Diethylene glycol (DEG) is one of several diols used as a raw material in the production of plasticizers and polyester resins. It has been associated with a number of mass poisonings in several countries. Conventional methods of remediation of DEG contaminated wastewaters are still not very effective. This paper presents an alternative method for remediation of DEG-contaminated waters using the plant Echinodorus cordifolius. The effects of DEG on E. cordifolius were studied along with the plant's efficiency at treating DEG-contaminated wastewater in a constructed wetland. We found that DEG was toxic to the plants with an LD50 of 6238 mg L(-1). The plants exhibited decreased water uptake and showed wilting, chlorosis and necrosis. SEM images showed injury to the cortex tissue. In the constructed wetland, E. cordifolius plants were able to remove and degrade DEG from wastewater, decreasing the pH from 12 to 6.8 and the COD and TDS by approximately 98% and 67%, respectively, in 7 days, while accumulating Ca in the cells.

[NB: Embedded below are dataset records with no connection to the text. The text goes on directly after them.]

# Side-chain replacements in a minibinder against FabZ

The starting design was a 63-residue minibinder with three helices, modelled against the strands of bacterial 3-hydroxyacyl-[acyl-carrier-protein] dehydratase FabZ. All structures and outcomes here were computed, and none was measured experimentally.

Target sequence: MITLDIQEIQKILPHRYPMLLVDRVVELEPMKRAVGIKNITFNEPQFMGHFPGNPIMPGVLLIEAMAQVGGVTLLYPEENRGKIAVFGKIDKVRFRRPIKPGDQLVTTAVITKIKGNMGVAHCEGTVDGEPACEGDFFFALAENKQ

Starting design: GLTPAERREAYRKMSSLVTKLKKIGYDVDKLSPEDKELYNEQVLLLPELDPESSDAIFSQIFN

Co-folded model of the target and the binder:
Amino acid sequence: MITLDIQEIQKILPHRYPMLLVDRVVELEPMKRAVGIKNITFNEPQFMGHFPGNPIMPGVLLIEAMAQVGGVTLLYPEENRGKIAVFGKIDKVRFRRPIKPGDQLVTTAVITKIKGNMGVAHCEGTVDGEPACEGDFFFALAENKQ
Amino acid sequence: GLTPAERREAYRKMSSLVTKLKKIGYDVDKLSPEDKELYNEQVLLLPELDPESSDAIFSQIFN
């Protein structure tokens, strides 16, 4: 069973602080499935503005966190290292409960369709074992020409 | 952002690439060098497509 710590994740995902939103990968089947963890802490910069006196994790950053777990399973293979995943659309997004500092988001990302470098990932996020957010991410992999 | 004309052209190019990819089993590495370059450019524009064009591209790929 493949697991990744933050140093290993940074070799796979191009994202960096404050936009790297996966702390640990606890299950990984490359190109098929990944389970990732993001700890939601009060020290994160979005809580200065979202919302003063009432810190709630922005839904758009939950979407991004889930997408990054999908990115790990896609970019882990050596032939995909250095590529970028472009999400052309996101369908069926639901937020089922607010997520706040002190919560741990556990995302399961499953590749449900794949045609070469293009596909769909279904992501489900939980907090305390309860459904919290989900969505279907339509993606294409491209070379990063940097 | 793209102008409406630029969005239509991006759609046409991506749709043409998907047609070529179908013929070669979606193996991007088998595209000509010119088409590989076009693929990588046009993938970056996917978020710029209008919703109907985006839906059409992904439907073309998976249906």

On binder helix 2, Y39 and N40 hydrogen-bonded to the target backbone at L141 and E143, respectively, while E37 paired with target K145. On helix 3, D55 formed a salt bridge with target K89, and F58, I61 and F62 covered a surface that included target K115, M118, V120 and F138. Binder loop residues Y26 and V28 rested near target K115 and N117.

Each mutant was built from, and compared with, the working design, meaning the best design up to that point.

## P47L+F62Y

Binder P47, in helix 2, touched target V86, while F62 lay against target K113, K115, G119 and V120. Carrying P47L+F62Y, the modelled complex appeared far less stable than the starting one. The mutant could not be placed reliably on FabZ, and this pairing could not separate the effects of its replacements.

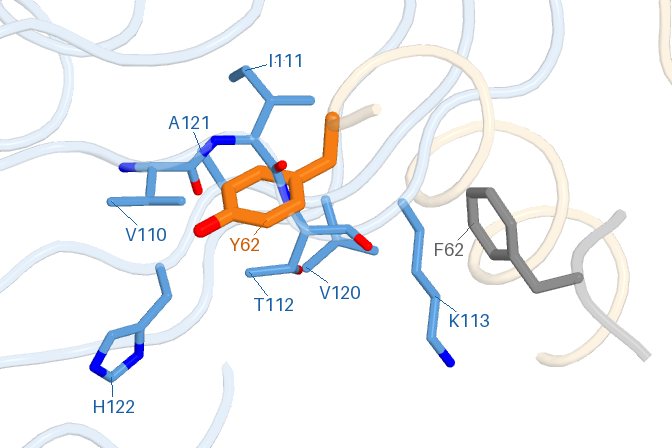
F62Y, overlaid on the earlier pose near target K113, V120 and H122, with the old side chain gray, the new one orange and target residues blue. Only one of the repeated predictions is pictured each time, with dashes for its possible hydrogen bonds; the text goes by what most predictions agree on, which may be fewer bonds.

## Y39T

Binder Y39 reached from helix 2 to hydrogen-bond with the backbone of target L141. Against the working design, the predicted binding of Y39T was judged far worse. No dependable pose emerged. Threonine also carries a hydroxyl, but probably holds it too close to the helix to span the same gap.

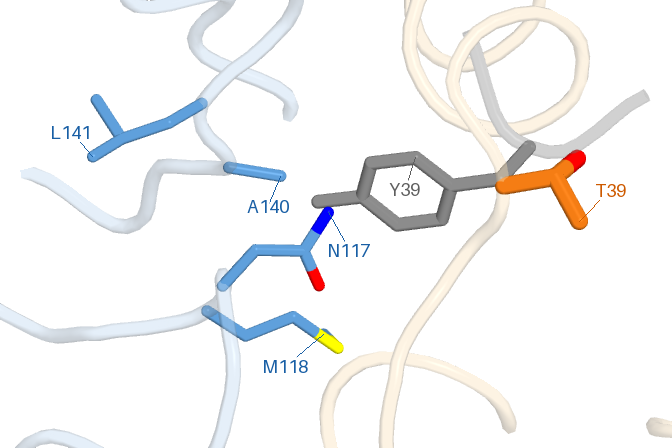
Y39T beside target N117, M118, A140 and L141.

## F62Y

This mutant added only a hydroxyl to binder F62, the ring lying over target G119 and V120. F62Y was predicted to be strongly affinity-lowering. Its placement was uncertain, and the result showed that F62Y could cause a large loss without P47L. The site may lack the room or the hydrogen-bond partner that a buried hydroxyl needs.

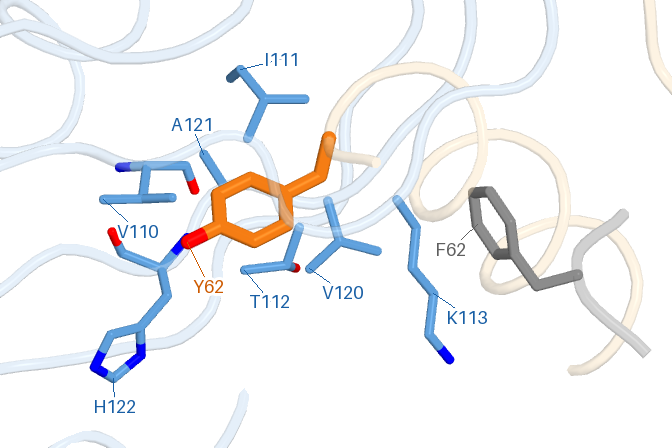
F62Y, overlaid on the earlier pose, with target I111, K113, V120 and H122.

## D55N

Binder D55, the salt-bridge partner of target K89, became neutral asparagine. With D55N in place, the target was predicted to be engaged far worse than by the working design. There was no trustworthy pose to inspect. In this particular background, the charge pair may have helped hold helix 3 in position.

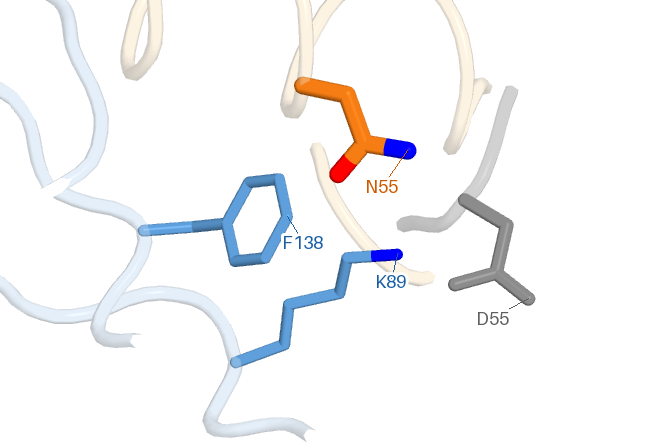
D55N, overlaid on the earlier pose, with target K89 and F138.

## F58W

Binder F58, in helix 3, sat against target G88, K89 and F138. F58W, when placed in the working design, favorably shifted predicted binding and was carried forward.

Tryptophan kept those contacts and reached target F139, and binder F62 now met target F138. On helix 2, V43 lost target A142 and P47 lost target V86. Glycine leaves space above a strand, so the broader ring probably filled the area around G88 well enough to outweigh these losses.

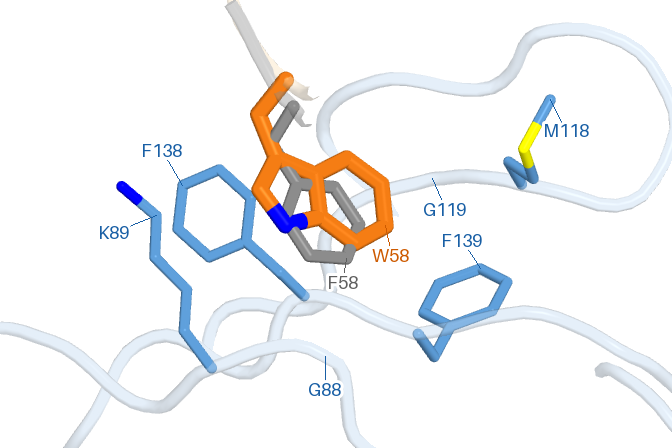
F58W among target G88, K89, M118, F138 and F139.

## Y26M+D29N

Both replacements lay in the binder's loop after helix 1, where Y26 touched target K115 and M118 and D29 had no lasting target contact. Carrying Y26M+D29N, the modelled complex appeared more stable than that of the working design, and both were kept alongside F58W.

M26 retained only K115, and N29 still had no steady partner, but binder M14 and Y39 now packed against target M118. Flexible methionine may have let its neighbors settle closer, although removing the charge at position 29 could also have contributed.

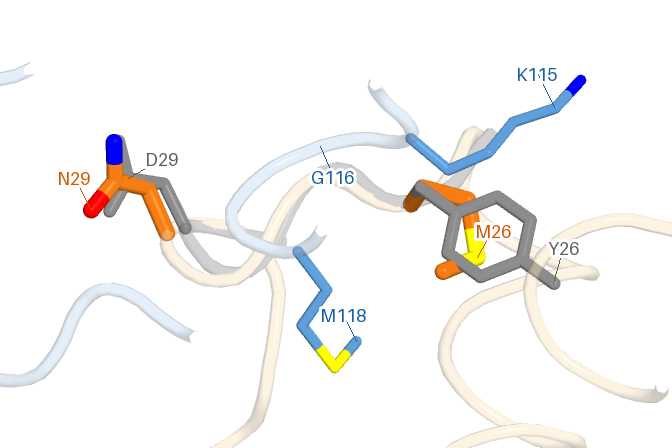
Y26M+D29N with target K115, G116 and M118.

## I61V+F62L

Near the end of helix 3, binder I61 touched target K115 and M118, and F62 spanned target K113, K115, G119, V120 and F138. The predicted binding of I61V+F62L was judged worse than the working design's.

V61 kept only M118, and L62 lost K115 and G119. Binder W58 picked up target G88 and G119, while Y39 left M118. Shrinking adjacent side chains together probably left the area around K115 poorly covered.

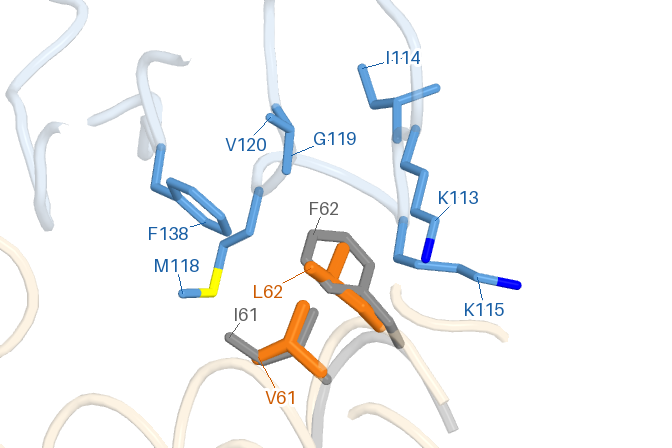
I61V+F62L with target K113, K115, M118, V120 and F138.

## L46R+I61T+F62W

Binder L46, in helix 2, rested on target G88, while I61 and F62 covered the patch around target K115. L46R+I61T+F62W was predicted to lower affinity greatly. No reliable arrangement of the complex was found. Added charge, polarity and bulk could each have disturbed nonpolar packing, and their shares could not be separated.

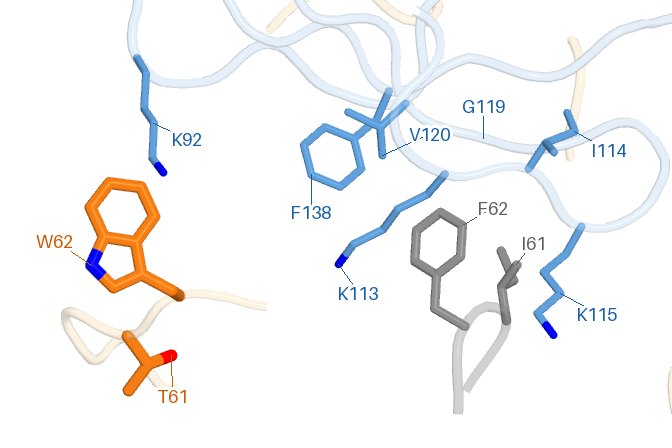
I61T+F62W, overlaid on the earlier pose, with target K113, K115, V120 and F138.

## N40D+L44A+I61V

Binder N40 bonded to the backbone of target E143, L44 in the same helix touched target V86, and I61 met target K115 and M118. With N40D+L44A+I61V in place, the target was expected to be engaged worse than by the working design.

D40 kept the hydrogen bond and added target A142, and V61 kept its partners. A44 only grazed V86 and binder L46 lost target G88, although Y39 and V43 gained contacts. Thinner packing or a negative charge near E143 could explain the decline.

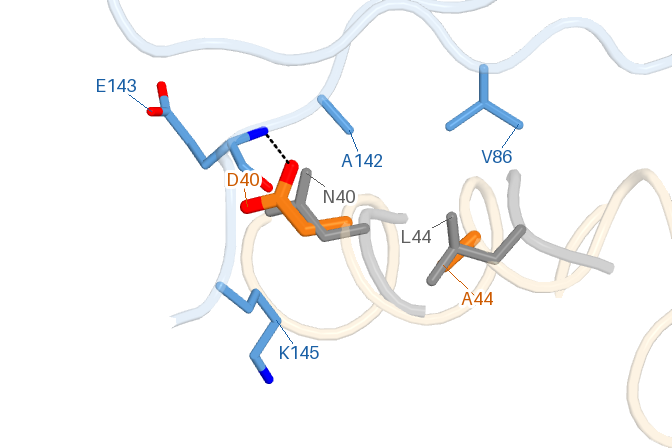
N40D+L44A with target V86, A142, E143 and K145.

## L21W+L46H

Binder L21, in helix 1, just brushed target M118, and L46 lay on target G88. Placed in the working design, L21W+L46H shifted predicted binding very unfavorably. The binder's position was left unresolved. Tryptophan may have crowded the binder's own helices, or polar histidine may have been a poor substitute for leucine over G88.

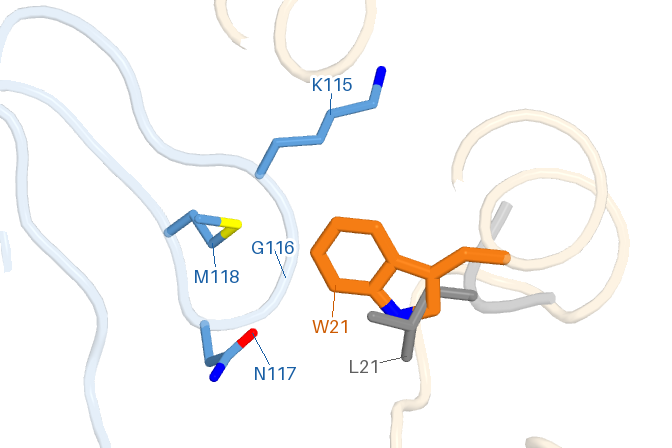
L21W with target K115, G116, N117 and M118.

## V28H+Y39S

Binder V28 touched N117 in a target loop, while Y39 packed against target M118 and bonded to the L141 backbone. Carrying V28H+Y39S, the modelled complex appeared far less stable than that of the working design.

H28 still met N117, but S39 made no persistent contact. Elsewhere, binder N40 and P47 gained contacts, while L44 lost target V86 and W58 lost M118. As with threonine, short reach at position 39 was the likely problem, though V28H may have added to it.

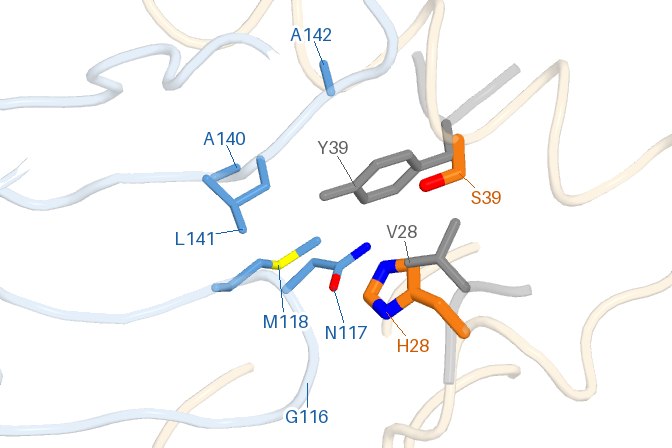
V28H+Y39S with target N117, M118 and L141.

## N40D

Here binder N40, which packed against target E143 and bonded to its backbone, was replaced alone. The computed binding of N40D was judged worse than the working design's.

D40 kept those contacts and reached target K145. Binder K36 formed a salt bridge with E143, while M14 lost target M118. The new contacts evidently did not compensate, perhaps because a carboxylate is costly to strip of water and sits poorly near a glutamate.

Diethylene glycol removal by Echinodorus cordifolius (L.): the role of plant-microbe interactions.

This work presents the use of the plant Echinodorus cordifolius for remediating diethylene glycol (DEG) contaminated waters. The potential of this plant for treating DEG wastewater in a remediation system was observed. We found that E. cordifolius was able to remove DEG from wastewater, decrease the pH to neutral and remove approximately 95% of the chemical oxygen demand within 12 days. The plants can grow well in DEG wastewater, as indicated by their root and leaf biomass, which was found to be statistically similar to control. Wilting, chlorosis and necrosis were observed in DEG-treated plants, but the relative water content was not significantly different between control and treated plants, suggesting that the plants were able to take up and tolerate DEG present in the wastewater. Plant roots changed to black colour during experimental period. The fluorescence in situ hybridisation and bacterial enrichment confirmed that 4.30 × 10(5) cells/g of sulphate reducing bacteria and 9.30 × 10(8) cells/g of acid-producing bacteria were found associated with the plant roots. Furthermore, volatile fatty acids were found in non-sterile soil treatments, indicating that soil microorganisms are associated with DEG remediation. These results demonstrated that plants and bacteria have the ability to form a relationship to remove the organic contaminant DEG.